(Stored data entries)
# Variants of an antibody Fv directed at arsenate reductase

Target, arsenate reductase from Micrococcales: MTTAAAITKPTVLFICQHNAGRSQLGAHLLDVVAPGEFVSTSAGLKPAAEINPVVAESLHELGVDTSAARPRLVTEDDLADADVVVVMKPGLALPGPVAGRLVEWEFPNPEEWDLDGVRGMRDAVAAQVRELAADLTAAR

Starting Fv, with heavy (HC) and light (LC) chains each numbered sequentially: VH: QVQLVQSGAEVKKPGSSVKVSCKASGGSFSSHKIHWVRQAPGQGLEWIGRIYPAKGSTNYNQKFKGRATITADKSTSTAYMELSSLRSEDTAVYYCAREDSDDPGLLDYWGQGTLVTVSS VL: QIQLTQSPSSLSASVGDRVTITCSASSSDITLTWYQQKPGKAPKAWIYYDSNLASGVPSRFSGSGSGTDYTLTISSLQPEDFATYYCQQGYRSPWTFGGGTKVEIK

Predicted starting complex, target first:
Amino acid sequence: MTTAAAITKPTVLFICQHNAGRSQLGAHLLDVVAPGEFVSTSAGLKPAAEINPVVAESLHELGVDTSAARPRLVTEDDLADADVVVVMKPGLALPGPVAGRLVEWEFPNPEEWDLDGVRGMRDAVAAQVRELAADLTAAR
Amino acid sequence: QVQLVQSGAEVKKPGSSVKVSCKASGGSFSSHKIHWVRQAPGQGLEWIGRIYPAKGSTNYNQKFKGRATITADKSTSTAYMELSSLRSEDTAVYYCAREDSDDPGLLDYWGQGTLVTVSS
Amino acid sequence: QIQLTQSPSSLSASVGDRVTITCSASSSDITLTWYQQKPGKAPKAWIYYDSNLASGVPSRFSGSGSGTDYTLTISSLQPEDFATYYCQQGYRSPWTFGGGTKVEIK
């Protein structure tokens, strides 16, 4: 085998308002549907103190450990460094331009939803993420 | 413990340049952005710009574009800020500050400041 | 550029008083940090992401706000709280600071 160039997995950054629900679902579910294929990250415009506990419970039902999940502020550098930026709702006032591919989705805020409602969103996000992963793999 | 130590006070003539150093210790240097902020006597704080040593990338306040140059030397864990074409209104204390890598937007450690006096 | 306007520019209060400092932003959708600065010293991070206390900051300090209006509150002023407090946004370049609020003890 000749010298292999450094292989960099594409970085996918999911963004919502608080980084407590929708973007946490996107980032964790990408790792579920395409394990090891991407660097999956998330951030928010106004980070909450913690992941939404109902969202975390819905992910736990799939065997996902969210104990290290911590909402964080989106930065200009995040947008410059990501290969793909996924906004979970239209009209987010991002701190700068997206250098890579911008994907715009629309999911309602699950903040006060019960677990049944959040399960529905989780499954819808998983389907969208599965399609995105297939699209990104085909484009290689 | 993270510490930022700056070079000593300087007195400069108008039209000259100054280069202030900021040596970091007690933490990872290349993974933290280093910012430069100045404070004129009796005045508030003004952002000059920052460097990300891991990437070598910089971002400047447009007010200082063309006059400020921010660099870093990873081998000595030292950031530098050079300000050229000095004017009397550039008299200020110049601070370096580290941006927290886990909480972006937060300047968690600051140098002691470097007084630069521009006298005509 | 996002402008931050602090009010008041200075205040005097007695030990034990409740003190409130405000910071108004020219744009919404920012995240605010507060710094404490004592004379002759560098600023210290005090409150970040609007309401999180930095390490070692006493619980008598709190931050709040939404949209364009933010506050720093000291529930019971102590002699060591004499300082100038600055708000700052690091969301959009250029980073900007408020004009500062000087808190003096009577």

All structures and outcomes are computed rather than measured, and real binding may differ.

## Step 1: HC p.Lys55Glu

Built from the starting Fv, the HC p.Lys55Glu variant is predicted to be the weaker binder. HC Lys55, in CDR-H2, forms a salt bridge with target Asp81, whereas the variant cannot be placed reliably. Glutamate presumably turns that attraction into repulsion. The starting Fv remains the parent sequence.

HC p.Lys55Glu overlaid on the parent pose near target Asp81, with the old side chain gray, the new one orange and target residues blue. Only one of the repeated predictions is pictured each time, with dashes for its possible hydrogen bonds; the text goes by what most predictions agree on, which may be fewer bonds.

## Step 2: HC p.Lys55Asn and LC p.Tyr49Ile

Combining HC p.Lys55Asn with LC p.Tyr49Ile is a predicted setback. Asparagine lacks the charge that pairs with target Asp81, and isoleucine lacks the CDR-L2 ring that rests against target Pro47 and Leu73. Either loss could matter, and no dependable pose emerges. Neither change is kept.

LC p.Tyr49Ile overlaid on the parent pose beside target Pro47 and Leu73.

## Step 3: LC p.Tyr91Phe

▶ [TASK TO COMPLETE]
Spot every line in the entries that includes the word "MTTAAAITKPTVLFICQHNAGRSQLGAHLLDVVAPGEFVSTSAGLKPAAEINPVVAESLHELGVDTSAARPRLVTEDDLADADVVVVMKPGLALPGPVAGRLVEWEFPNPEEWDLDGVRGMRDAVAAQVRELAADLTAAR", and copy each one out.

▶ [ANSWER FOR THIS EXERCISE]
Target, arsenate reductase from Micrococcales: MTTAAAITKPTVLFICQHNAGRSQLGAHLLDVVAPGEFVSTSAGLKPAAEINPVVAESLHELGVDTSAARPRLVTEDDLADADVVVVMKPGLALPGPVAGRLVEWEFPNPEEWDLDGVRGMRDAVAAQVRELAADLTAAR
Amino acid sequence: MTTAAAITKPTVLFICQHNAGRSQLGAHLLDVVAPGEFVSTSAGLKPAAEINPVVAESLHELGVDTSAARPRLVTEDDLADADVVVVMKPGLALPGPVAGRLVEWEFPNPEEWDLDGVRGMRDAVAAQVRELAADLTAAR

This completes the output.